September 14, 2020. Summarized by summa-bot.

A workers prepares absentee ballots for mailing at the Wake County Board of Elections in Raleigh, N.C., Thursday, Sept. 3, 2020. North Carolina is scheduled to begin sending out more than 600,000 requested absentee ballots to voters on Friday. (AP Photo/Gerry Broome)

Remember hanging chads, Florida's 2000 election nightmare? The 2020 equivalent could wind up being mismatched signatures.

With voting already underway in two states, Democrats and Republicans are drawing battle lines across the country over voter signatures for mail-in ballots, with lawsuits over how signatures are evaluated and whether voters can fix ballots that get tossed.

Legal fights over absentee votes aren't a new phenomenon, but they've taken on a newfound importance because of the surge in requests for mail-in ballots and states expanding access to vote-by-mail and, in some cases, conducting elections almost entirely by mail for the first time.

Democrats, including the party's House and Senate campaign arms, have invested millions this election cycle in legal efforts aimed at voting laws, including trying to make it easier for voters' ballots to be accepted and for those ballots to be "cured" if a ballot is rejected.

While the numbers are very preliminary since early voting began on September 4, about 2% of the roughly 10,000 absentee ballots returned as of Friday had been rejected because of some issue, including potential signature problems, according to data from the state's board of elections.

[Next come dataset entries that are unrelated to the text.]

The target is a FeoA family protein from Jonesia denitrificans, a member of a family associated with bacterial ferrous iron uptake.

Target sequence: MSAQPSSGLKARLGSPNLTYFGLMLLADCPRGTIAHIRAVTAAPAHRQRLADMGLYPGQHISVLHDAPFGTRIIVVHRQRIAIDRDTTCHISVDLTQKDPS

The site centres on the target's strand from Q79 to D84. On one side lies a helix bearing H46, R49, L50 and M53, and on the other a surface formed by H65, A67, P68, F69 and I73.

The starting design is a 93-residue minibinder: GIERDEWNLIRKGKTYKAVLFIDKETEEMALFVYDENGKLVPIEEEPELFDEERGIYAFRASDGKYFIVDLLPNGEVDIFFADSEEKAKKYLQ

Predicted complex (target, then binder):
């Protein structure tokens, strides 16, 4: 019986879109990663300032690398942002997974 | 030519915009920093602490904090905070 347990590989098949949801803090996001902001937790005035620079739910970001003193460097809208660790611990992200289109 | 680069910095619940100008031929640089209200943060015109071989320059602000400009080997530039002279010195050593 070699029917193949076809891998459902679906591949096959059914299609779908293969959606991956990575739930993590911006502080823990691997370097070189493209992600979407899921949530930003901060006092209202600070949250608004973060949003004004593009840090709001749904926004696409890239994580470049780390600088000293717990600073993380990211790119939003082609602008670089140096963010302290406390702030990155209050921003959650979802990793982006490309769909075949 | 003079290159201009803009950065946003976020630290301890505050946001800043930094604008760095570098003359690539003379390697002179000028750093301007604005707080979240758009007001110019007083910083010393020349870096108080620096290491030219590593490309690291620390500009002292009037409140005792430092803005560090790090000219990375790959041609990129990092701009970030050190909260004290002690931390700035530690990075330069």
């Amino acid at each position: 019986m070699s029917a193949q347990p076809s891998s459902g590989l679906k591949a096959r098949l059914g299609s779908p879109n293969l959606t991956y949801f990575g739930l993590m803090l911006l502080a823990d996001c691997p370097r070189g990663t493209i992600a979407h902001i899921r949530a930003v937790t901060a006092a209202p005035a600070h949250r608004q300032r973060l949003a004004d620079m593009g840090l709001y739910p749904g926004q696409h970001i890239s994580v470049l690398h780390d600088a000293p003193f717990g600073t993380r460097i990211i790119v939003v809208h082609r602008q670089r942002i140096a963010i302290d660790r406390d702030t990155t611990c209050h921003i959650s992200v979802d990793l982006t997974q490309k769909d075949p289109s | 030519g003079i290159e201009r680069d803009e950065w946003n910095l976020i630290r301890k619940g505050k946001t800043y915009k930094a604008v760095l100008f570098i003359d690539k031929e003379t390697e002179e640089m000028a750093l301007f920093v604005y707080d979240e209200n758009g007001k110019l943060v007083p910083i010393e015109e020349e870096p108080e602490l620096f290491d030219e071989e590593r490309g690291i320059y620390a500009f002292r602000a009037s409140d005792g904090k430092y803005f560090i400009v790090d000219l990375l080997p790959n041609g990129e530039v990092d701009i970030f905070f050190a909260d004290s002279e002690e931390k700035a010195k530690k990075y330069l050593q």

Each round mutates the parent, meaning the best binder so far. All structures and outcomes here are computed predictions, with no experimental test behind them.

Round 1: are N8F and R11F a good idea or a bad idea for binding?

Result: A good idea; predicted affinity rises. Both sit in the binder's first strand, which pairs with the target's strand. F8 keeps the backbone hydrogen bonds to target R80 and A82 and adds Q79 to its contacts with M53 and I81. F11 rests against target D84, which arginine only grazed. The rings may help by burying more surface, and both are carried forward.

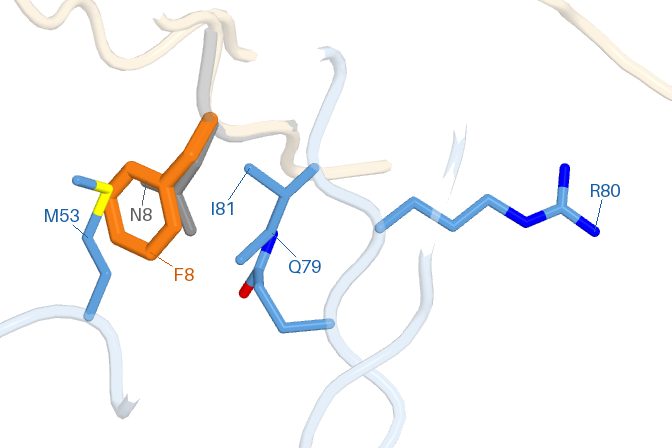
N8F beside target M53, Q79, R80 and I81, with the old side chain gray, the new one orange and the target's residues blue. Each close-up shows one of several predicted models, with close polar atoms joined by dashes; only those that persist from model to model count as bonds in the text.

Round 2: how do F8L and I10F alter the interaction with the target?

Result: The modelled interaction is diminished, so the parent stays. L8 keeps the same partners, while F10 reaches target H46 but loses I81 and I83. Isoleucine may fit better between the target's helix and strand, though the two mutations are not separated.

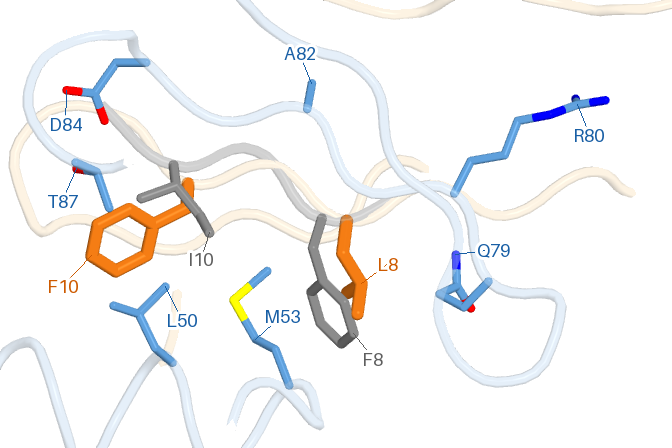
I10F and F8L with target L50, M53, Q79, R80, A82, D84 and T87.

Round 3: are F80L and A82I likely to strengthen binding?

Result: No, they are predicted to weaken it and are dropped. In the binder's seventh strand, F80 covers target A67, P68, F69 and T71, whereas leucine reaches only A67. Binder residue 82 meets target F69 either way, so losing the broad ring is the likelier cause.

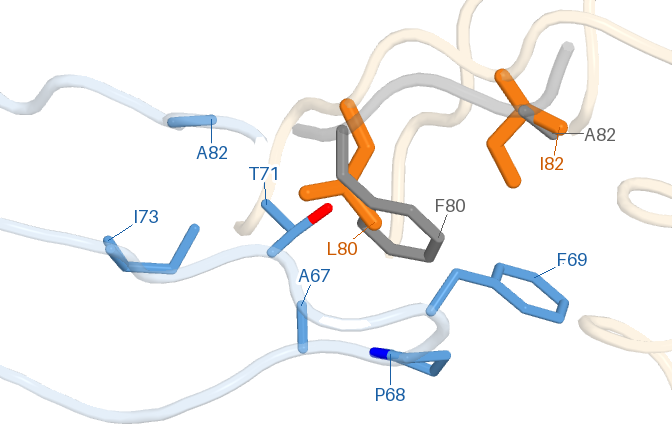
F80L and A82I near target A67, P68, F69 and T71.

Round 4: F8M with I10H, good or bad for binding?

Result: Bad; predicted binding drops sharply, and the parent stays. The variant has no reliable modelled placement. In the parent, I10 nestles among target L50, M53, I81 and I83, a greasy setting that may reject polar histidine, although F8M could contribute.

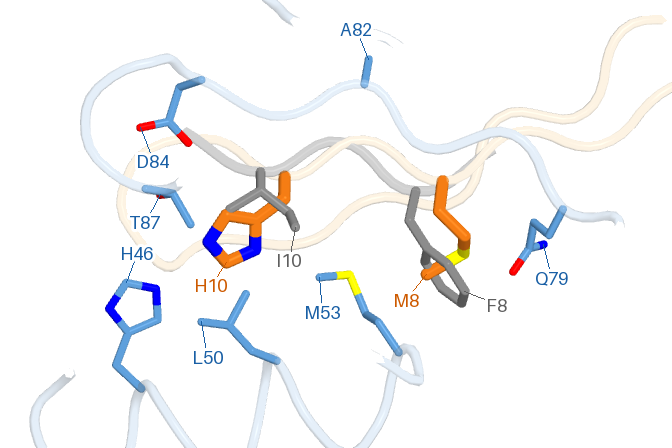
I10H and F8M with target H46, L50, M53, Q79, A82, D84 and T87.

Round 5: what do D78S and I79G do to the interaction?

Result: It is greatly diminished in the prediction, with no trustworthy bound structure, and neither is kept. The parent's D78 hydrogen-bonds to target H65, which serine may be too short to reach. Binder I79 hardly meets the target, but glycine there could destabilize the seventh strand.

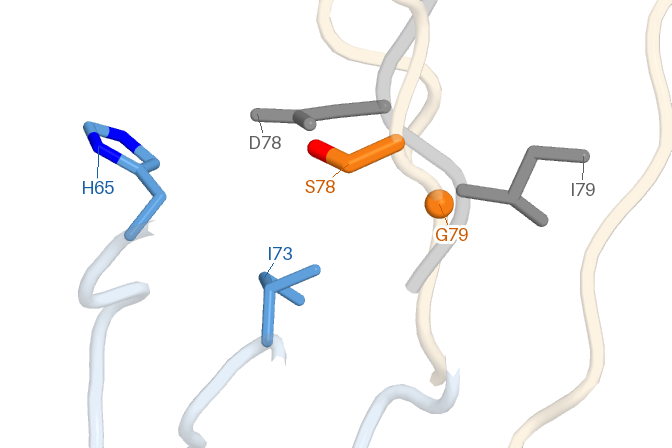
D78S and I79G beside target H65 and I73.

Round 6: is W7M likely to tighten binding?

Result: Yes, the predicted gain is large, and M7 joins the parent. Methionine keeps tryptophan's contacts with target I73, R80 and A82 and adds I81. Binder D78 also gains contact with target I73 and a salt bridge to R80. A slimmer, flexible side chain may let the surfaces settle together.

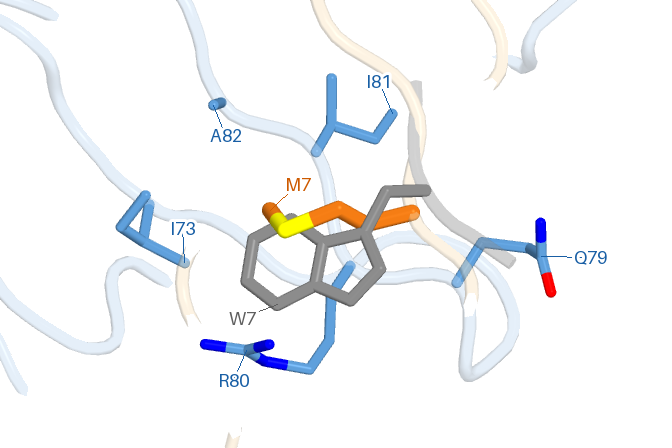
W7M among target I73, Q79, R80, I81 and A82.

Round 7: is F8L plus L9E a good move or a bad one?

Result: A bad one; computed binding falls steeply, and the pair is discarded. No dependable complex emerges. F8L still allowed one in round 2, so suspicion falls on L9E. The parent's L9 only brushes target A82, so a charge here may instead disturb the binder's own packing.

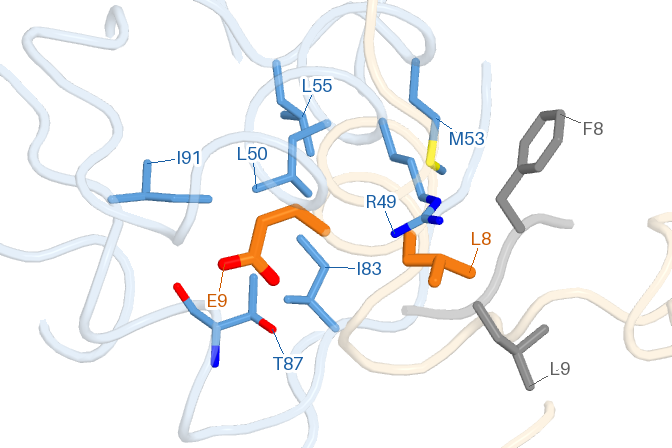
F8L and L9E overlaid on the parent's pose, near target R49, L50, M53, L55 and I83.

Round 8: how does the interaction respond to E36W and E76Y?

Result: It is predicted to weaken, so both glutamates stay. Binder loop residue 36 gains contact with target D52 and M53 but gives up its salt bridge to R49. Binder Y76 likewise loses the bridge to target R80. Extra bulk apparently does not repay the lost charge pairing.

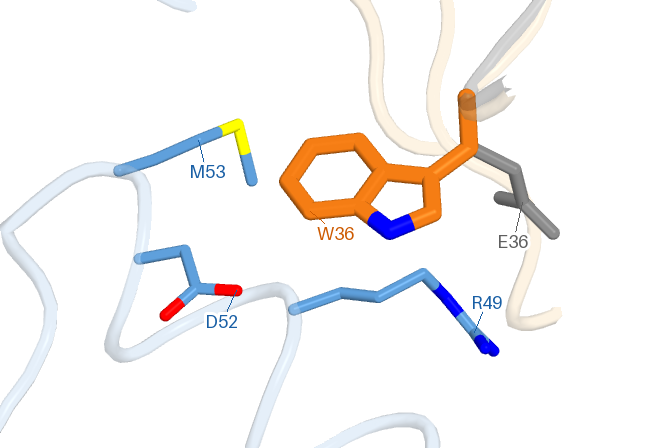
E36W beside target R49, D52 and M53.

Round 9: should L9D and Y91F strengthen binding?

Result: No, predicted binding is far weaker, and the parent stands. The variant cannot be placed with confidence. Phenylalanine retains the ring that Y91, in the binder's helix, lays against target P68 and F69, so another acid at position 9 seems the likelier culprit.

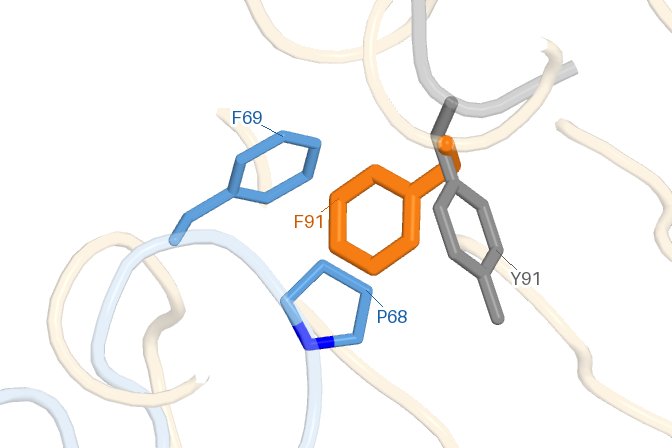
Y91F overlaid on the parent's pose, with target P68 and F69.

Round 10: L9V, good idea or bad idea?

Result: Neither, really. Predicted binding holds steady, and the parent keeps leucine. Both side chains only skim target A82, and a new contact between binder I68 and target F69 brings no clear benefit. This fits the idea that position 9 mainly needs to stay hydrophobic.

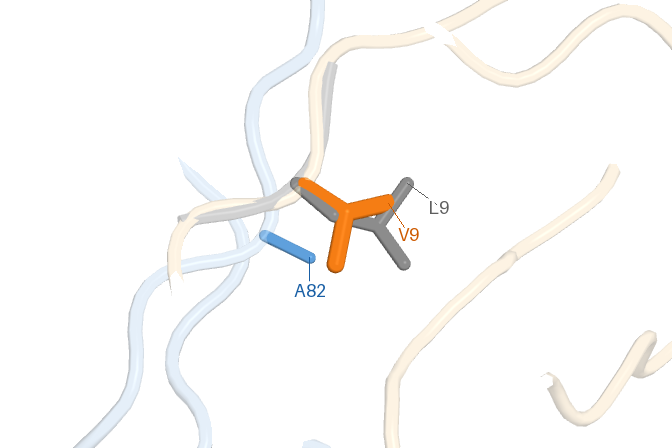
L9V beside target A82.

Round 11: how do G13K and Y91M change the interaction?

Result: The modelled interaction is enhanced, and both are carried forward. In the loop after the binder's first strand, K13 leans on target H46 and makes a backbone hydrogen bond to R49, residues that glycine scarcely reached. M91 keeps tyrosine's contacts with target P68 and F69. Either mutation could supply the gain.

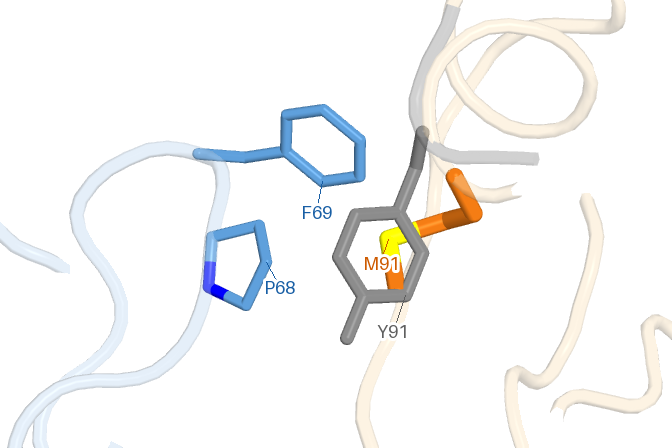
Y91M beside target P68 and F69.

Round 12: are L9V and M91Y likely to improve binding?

In 19 states, officials are required to notify voters of their signature discrepancy and give them an opportunity to fix or "cure" their absentee ballot in order to be counted, according to the National Conference of State Legislatures.

A federal judge ruled Tuesday in Texas, for instance, that the state must notify voters if a ballot has been marked for rejection due to a signature issue and give voters the opportunity to fix the problem.

The judge ordered Texas Secretary of State Ruth Hughes to either issue an advisory to local election officials saying that mail-in ballots may not be rejected due to a signature mismatch or an advisory instructing local election officials that they are required to take additional steps, such as notifying voters, before a ballot could be rejected due to a signature discrepancy.

In New Jersey, the state legislature passed a new law for curing rejected ballots in late August, following the state's decision to mail ballots to all registered voters for the first time in the 2020 election.

The new law requires local election officials to notify voters within 72 hours by email, mail or phone of their rejection, and it gives the voter up to five days after the polls close to fix their ballot.